“Be gentle to yourself” – my friend said with a mixed tone of care and worry. Yes, I will. I will be gentle to people along the way as well as myself, who is brave enough to go on the adventure.
There are lots of people not caring what others think, but apparently I am not one of them. I followed rules and behaved well to get into top universities, to thrive in the top consulting firm and to win trust from people around me. However, I always asked myself: “without seeing how dangerous and dark the world can be, how can I appreciate my life?”
One night, the emptiness struck me badly. I did not need anything or anyone to make me completed, but I needed the experiences to make my life completed. I did not want to die with the regret of not experiencing everything I wanted to experience. Life should be a journey to discover, not to achieve.

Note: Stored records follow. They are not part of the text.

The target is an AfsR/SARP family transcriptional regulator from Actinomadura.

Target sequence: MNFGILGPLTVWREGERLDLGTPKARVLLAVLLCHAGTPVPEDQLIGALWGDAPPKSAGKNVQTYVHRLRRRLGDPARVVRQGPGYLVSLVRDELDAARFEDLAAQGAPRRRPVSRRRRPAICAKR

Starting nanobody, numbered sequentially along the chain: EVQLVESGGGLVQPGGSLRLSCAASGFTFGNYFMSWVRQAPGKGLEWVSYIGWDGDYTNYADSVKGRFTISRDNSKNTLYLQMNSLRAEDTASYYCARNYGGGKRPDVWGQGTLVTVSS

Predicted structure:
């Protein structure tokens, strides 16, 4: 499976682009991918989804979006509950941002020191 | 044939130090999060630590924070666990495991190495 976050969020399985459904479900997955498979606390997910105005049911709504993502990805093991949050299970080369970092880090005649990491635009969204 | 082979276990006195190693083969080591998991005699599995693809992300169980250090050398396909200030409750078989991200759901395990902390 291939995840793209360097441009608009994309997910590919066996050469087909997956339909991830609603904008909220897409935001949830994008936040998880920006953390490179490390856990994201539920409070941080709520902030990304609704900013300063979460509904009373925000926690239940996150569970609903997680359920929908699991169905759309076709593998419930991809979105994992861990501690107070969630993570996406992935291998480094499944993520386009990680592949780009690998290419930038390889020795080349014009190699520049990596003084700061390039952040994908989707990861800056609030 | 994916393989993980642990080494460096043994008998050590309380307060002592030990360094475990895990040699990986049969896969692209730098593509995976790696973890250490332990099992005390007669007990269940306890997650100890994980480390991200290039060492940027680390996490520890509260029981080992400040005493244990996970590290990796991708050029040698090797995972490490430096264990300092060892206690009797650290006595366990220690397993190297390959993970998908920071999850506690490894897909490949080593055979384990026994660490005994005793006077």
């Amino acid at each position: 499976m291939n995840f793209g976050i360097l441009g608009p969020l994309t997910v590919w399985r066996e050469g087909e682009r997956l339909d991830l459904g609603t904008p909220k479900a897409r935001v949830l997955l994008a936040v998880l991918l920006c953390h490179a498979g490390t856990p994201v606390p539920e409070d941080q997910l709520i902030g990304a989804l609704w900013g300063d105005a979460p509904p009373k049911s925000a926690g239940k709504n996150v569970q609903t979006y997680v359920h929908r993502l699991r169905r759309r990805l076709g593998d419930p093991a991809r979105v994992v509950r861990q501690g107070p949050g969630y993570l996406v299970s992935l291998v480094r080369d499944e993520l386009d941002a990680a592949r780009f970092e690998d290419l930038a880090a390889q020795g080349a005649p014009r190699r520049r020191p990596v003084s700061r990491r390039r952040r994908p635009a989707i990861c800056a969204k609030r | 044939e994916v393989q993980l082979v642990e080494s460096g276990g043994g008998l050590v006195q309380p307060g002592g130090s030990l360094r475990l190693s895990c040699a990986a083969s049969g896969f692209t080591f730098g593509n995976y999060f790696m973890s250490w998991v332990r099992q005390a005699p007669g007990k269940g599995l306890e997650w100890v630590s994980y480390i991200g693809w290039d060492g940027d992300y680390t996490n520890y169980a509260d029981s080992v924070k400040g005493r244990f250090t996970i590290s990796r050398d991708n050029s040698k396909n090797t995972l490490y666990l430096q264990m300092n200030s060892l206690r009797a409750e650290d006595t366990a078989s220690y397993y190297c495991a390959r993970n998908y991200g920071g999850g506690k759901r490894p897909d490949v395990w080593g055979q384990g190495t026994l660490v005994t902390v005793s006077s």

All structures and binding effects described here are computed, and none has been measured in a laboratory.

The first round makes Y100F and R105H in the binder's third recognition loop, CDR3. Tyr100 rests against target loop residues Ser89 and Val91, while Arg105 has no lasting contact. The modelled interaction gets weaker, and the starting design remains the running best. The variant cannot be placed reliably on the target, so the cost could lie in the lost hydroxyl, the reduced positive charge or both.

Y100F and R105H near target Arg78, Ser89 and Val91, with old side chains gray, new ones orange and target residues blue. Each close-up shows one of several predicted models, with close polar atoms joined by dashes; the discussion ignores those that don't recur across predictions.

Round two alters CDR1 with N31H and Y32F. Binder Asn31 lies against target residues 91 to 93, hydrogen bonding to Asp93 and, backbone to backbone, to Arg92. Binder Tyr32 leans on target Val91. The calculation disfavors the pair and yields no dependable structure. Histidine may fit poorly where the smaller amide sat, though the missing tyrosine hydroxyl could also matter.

Since then, I have been going on the journey. I lingered on streets at midnight with the bone-chilling wind to wake myself up from the shock and confusion. I kissed strangers under the moonlight to seek for the warmness I had looked for for so long. I drank whisky to start philosophical conversations with the immature self. Not to mention those things that might cause me lots of troubles. The mysterious but colorful feelings really blew my mind, and I enjoyed my life to the level I had never ever reached to. But there was one day, suddenly, I fell apart. I just could not hold myself together anymore.
The morale self beat the adventurous self. The rules, the guidelines and the burden of love I bore from childhood freaked out when seeing myself running recklessly to the endless darkness. No, no tears, but very deep humiliation. Nothing worse than being humiliated by yourself. Nothing.
After countless questions and doubts, I survived. I will not pretend to have a good reason for the survival. Maybe just because of the true belief in the authenticity of human beings. I know that stories will go on; my journey will go on. I might hurt others and myself, but I will not stop. Life exists only if I keep rolling the dice. Along the way, let’s be gentle, to both ourselves and people around us.